Sonunda işini bitirip, Helena yemekleri masaya yerleştirdiğinde. Özenle kurduğu masaya oturup yemekleri tatmaya başladı. Her ısırık daha da şaşırtıyordu onu. Kadın bu kadar mükemmel olmak zorunda mıydı? Girdiği her işi başarmak mecburiyetinde değildi, öyle değil mi? "Her şeyi mükemmel yapmak zorundasın, değil mi?" dedi lokmasını yutup, çaprazında oturmuş onu pür dikkat izleyen kadına bakarken.

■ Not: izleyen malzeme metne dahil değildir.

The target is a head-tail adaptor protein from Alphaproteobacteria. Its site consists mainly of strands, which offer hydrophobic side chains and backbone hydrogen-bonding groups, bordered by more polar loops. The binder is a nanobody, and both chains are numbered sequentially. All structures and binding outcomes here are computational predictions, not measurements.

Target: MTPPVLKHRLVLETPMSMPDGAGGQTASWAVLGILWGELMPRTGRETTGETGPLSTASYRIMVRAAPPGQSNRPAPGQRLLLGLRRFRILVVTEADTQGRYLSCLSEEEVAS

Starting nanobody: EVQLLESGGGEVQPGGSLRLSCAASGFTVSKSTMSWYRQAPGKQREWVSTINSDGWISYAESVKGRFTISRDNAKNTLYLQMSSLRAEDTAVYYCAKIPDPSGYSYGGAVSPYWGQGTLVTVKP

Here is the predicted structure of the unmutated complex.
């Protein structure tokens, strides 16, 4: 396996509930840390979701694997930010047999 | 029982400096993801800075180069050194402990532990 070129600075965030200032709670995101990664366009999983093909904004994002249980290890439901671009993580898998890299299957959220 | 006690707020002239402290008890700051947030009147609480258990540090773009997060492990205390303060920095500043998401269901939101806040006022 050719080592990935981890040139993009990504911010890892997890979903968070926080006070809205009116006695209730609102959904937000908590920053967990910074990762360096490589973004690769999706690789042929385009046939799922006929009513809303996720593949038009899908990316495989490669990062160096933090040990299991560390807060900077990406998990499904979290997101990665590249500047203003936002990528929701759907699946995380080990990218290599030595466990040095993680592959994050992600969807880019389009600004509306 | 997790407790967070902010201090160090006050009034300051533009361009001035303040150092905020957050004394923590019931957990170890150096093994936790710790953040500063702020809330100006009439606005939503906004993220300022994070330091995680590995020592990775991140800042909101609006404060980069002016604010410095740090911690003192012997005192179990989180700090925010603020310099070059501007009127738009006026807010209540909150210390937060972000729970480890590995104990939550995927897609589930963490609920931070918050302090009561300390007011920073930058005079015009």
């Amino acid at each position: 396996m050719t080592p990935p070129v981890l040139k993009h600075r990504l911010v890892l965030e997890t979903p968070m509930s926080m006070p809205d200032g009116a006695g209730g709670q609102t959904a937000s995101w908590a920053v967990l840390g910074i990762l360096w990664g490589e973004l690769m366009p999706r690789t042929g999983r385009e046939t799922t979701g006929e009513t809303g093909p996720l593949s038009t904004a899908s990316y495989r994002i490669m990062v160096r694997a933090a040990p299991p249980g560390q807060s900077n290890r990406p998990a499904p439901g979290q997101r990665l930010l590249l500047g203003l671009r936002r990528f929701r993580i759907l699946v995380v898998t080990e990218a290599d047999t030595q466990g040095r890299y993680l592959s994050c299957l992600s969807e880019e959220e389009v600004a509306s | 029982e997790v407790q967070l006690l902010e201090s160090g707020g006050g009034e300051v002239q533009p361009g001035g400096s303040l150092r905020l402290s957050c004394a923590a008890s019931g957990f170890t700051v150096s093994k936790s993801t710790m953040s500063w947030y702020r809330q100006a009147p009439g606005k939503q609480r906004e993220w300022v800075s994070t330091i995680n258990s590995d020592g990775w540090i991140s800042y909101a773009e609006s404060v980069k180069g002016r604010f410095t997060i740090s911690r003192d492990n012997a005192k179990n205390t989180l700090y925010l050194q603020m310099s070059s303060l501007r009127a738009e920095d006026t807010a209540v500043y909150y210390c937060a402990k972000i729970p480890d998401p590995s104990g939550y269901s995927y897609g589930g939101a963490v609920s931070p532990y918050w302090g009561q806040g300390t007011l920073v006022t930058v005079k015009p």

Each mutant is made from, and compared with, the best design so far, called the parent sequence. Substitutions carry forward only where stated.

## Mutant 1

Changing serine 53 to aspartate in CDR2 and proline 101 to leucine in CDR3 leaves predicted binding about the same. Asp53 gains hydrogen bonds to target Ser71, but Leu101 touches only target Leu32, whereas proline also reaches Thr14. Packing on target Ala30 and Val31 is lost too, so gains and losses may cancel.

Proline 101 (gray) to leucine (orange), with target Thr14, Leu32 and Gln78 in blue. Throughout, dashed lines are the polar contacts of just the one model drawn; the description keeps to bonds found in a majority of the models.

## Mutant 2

Helena hafifçe gülümsedikten sonra kızaran yanaklarını önemsemeden "Beğendin mi?" diye sordu. Adamın yemeklerini beğenmesini istiyor, beğenmezse eksilecekmiş gibi hissediyordu.

"Senin dudakların kadar değil ama bir yemek için çok lezzetliler", dedi Christian kadına bakıp, onun ürpermesini izlerken.

Kadının onun sözlerinden etkilenmesi hoşuna gidiyor. Bu düşünce onu daha da tahrik ediyordu. Yavaş yavaş yemeğini yerken, gözlerini kadının dudaklarından ayırmadı. Onun lokmalarının boğazına dizildiğini görüyor, bu ona tarifi imkansız bir zevk veriyordu.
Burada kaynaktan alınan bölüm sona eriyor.